WHAT TO DO: For the string "affinity", state the number of lines in the data that contain it, and nothing else.

[TASK INPUTS Boundary: Start]

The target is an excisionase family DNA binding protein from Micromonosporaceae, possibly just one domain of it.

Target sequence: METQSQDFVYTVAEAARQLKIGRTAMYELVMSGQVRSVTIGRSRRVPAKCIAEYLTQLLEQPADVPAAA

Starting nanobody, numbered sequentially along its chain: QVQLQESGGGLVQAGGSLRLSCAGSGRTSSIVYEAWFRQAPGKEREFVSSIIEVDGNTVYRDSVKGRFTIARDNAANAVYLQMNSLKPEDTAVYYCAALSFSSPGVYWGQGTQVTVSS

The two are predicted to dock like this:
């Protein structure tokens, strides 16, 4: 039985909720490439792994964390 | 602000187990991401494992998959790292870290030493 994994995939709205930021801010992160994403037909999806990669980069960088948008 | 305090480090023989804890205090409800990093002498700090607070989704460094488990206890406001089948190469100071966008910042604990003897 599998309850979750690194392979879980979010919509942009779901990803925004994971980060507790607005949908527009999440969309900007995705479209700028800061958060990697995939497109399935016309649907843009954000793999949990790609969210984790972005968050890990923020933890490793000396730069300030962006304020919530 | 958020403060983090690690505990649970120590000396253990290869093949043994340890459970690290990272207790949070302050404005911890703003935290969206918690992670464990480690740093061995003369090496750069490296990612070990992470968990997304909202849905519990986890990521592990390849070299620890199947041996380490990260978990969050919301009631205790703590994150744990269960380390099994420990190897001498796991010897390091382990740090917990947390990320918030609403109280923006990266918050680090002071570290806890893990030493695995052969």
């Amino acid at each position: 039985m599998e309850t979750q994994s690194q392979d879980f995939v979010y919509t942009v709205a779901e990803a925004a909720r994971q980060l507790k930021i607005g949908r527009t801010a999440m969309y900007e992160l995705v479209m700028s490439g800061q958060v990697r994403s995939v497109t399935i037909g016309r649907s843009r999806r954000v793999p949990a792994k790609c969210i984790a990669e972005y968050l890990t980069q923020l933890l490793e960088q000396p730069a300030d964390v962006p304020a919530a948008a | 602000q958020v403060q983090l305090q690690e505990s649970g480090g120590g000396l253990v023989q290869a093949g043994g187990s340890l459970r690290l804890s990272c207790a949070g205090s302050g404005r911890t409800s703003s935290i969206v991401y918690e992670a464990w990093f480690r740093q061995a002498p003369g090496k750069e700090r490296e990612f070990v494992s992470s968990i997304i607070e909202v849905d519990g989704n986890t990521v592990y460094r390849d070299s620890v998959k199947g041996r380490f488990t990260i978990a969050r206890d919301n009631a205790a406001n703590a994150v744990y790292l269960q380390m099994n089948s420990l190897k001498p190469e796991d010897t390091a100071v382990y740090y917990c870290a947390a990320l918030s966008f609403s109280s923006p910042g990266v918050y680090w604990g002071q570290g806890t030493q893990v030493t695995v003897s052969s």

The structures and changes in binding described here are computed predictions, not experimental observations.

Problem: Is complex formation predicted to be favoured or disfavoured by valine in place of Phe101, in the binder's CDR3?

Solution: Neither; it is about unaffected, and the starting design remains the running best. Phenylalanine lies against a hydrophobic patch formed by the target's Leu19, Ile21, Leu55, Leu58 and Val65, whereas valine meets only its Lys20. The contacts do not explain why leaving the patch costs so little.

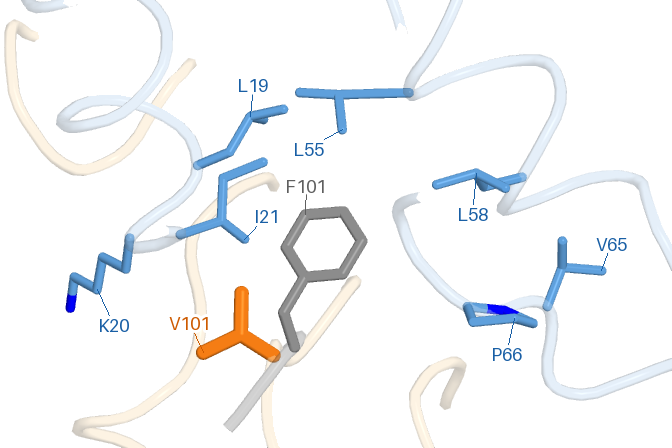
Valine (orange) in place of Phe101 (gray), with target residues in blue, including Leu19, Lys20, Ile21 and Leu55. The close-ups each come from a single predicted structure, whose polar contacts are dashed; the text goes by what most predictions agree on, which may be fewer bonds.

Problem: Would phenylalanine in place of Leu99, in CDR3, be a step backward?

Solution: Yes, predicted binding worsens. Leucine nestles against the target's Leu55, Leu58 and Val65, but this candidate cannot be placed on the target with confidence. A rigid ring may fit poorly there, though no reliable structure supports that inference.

[TASK INPUTS Boundary: End]
[TASK INPUTS Boundary: Start]

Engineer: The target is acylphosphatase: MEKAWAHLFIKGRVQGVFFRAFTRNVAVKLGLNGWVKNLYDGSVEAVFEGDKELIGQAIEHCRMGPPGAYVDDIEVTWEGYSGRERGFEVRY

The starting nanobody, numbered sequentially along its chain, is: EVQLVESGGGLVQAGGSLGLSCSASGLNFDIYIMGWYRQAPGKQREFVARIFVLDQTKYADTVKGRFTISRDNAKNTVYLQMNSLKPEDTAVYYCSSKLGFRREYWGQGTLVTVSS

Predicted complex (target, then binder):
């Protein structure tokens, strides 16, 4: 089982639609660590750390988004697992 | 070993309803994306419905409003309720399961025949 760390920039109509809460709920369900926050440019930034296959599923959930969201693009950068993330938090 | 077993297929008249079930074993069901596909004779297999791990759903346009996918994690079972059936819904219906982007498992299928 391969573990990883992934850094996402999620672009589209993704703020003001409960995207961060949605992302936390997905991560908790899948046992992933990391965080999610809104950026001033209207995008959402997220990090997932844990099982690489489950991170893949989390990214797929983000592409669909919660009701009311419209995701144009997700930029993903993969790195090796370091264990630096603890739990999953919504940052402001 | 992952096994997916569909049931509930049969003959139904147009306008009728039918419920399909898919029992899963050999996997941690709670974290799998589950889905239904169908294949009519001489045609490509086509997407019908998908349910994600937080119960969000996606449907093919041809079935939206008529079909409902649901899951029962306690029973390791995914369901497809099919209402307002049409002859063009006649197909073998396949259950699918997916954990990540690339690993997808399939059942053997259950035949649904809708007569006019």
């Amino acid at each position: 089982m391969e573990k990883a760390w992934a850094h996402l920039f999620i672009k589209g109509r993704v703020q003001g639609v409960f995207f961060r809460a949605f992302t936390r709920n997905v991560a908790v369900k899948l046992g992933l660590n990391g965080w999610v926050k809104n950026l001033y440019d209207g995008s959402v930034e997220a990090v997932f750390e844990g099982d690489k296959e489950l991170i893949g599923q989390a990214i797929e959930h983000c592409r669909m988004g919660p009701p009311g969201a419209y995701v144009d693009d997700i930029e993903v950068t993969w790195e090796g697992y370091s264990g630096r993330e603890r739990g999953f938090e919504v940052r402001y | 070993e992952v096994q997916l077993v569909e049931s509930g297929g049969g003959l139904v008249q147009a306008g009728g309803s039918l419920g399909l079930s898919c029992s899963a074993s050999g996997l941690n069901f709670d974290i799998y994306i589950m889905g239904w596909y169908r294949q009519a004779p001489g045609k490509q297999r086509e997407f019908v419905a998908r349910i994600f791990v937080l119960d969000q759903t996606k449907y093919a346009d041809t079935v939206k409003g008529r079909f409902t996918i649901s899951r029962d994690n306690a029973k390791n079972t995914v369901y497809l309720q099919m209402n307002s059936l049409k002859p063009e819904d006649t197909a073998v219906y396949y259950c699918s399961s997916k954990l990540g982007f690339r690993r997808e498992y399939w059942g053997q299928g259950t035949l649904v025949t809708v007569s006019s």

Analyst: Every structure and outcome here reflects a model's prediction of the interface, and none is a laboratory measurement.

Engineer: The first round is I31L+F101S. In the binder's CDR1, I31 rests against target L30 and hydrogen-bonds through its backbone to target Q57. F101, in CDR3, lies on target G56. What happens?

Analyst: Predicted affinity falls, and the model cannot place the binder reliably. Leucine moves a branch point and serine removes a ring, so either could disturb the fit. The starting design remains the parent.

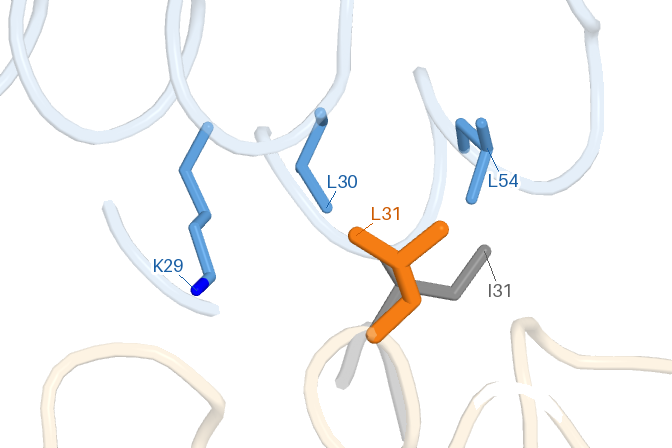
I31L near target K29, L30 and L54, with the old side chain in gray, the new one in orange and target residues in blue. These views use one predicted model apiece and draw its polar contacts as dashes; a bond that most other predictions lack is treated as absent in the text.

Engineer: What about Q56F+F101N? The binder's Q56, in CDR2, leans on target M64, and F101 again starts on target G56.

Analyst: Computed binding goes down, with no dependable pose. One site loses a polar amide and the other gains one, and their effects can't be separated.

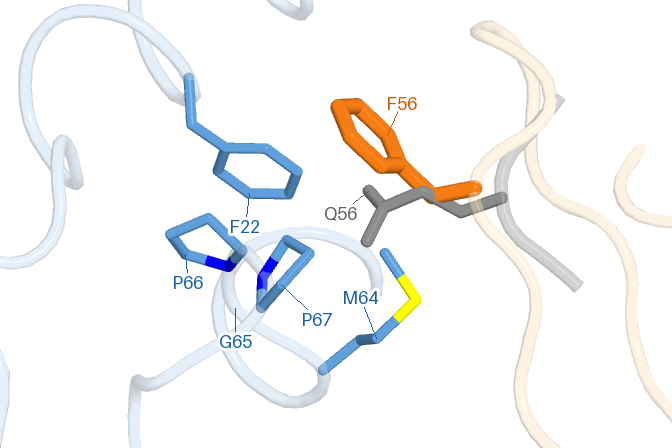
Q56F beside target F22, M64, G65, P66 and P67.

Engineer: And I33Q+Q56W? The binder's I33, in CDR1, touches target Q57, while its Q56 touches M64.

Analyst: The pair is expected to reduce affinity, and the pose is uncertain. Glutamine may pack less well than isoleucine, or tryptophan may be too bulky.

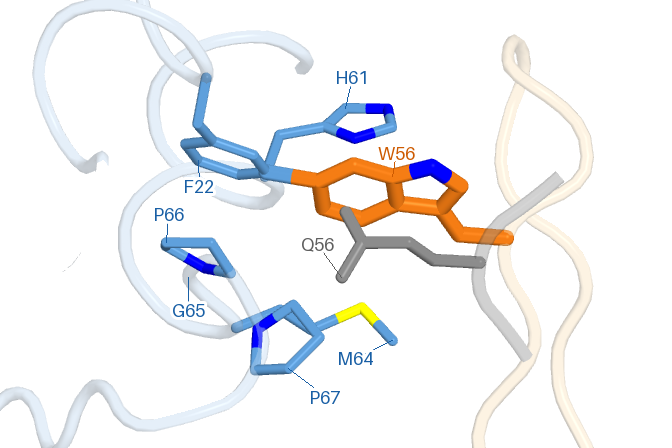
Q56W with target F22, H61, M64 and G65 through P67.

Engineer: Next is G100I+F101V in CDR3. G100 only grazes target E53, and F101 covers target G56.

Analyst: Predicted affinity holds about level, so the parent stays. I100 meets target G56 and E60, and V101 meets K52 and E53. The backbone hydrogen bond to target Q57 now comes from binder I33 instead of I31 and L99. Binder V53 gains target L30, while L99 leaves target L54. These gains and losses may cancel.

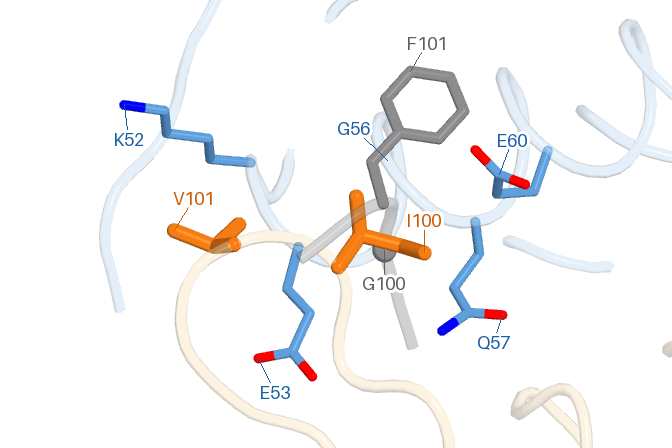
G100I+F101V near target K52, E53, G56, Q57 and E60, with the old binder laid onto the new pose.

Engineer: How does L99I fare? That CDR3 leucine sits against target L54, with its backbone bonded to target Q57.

[TASK INPUTS Boundary: End]

PROBLEM SOLUTION: 3